## Exercise:
Take the records below and print them verbatim up to and including the line that carries "The predicted pose".

Data entries
+-------+
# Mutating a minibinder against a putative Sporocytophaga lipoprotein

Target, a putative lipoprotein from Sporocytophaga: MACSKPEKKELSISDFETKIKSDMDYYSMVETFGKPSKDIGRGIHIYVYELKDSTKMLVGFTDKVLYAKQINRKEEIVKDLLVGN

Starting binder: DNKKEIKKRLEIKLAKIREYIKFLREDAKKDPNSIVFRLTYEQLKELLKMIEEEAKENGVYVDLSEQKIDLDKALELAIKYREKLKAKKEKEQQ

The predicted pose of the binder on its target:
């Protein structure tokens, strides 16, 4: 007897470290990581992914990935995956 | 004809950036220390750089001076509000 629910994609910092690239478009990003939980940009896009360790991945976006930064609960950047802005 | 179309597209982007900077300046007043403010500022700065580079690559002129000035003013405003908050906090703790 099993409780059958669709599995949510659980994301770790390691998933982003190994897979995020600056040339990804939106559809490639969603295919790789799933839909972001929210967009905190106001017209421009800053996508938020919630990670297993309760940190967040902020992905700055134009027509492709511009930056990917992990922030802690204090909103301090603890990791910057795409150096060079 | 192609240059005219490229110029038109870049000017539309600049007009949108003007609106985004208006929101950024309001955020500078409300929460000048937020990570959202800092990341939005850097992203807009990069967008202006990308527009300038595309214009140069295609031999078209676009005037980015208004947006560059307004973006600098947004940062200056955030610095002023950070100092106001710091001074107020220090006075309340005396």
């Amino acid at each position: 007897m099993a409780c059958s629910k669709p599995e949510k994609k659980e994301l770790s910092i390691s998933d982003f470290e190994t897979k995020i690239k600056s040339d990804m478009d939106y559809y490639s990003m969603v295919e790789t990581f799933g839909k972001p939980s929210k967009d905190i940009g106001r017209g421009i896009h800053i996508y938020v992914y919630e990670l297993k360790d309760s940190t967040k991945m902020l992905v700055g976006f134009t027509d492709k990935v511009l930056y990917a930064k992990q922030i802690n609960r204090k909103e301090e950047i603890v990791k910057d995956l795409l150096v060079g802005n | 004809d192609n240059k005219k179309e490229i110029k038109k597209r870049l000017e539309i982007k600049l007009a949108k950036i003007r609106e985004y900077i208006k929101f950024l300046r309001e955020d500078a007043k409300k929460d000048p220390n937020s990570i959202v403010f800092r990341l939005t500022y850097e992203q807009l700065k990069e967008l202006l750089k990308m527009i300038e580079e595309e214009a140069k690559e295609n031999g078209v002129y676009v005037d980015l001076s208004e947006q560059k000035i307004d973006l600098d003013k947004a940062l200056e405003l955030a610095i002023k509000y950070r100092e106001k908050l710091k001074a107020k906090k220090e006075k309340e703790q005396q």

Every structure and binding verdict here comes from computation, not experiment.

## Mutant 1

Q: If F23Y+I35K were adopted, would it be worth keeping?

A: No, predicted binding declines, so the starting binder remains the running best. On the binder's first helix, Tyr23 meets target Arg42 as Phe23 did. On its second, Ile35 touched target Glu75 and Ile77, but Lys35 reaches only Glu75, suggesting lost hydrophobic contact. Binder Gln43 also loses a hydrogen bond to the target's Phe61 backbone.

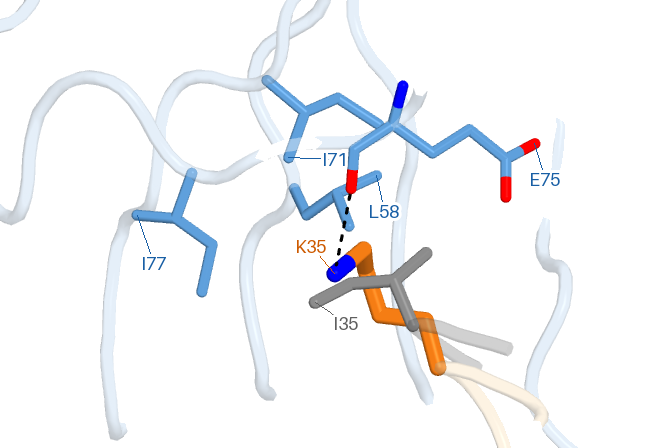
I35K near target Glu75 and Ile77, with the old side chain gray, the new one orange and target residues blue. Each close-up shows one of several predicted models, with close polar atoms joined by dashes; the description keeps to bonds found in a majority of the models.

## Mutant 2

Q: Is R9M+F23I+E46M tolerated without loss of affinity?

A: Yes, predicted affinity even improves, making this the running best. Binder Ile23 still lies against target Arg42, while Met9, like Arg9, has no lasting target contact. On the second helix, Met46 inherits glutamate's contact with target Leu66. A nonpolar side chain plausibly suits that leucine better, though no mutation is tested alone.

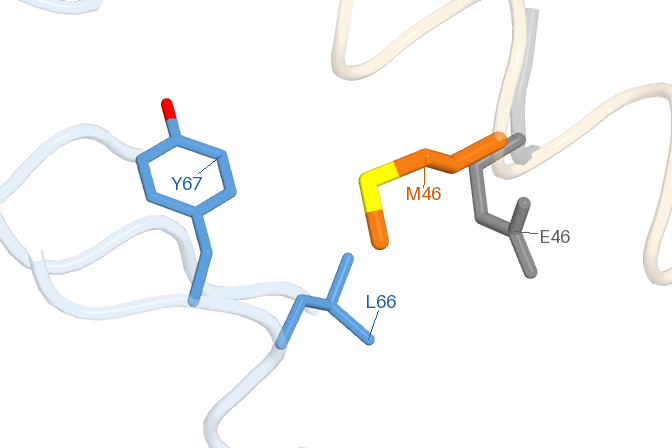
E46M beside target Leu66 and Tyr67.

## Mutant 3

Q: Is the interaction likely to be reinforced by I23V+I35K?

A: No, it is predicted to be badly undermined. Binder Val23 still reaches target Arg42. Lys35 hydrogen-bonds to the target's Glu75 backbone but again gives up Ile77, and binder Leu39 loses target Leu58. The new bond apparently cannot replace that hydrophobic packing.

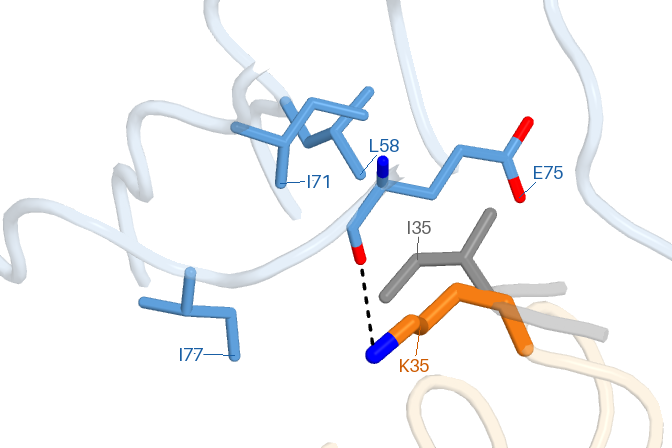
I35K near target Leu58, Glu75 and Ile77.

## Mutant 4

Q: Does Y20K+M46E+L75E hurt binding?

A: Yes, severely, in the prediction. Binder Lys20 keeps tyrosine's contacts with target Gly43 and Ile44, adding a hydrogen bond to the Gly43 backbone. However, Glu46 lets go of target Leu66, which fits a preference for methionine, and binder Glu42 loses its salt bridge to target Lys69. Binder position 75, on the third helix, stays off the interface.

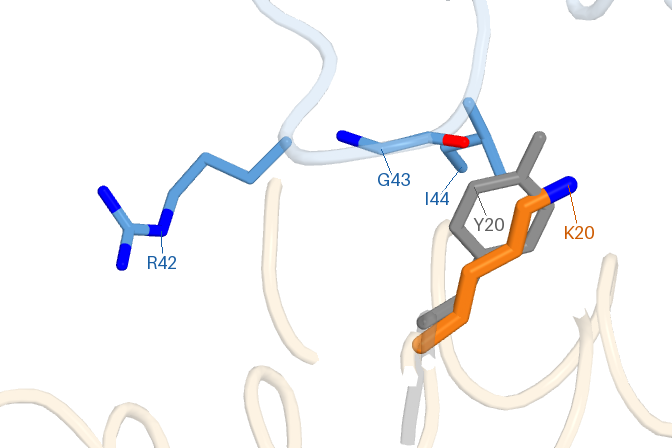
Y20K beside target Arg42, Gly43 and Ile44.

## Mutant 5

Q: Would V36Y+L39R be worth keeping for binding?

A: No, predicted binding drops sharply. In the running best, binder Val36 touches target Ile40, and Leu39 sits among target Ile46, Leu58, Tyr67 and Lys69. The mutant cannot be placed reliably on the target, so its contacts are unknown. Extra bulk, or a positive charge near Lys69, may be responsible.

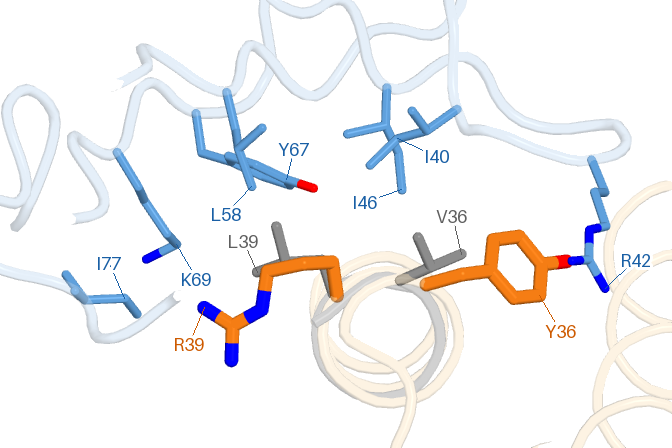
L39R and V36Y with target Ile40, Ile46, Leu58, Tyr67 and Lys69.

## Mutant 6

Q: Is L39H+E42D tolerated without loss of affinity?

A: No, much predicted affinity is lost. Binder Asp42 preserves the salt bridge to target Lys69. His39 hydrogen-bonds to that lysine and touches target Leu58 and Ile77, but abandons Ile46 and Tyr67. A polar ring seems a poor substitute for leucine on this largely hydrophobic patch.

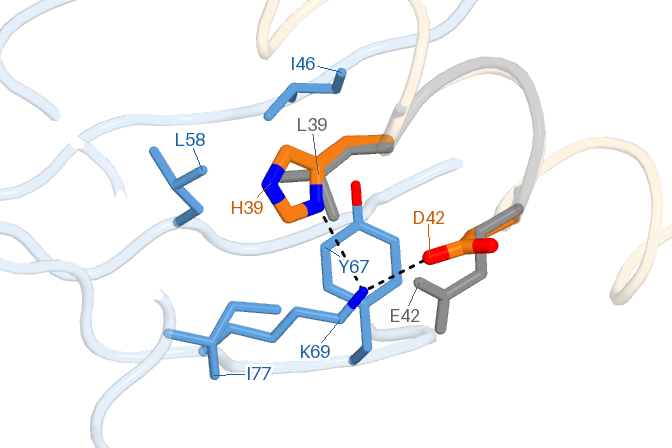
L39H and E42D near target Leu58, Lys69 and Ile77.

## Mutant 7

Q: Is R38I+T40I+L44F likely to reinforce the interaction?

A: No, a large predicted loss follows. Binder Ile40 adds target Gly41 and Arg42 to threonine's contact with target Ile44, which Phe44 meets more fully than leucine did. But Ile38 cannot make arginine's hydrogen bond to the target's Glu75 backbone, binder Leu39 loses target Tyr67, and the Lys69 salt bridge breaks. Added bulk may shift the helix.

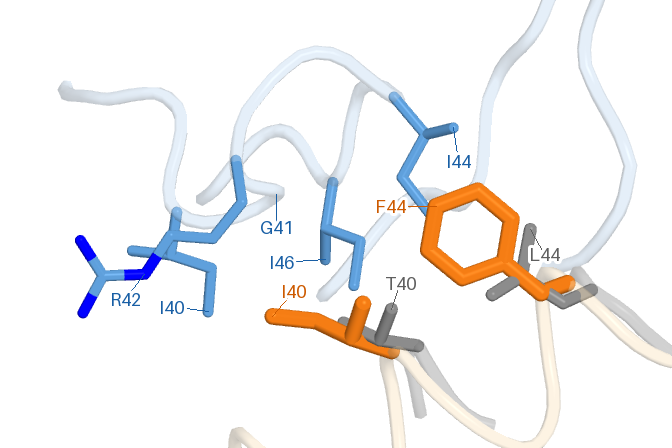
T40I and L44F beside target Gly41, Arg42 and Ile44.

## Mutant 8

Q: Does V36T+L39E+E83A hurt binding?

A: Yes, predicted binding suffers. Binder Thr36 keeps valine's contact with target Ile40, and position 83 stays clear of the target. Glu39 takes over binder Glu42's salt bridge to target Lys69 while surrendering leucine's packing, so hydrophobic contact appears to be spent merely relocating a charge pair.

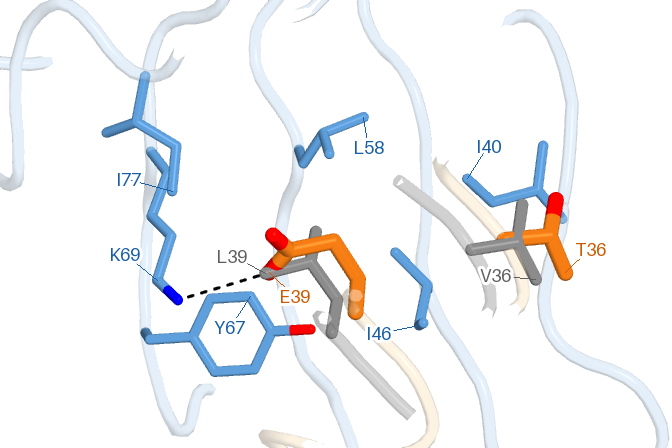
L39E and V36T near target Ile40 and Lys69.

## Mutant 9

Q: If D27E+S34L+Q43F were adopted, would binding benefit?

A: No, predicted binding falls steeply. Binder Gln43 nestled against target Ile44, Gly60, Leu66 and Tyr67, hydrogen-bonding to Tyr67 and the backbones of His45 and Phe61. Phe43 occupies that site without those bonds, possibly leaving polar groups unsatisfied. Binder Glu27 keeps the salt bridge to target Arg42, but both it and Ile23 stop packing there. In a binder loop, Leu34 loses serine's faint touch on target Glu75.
+-------+
## Task answer:
# Mutating a minibinder against a putative Sporocytophaga lipoprotein

Target, a putative lipoprotein from Sporocytophaga: MACSKPEKKELSISDFETKIKSDMDYYSMVETFGKPSKDIGRGIHIYVYELKDSTKMLVGFTDKVLYAKQINRKEEIVKDLLVGN

Starting binder: DNKKEIKKRLEIKLAKIREYIKFLREDAKKDPNSIVFRLTYEQLKELLKMIEEEAKENGVYVDLSEQKIDLDKALELAIKYREKLKAKKEKEQQ

The predicted pose of the binder on its target:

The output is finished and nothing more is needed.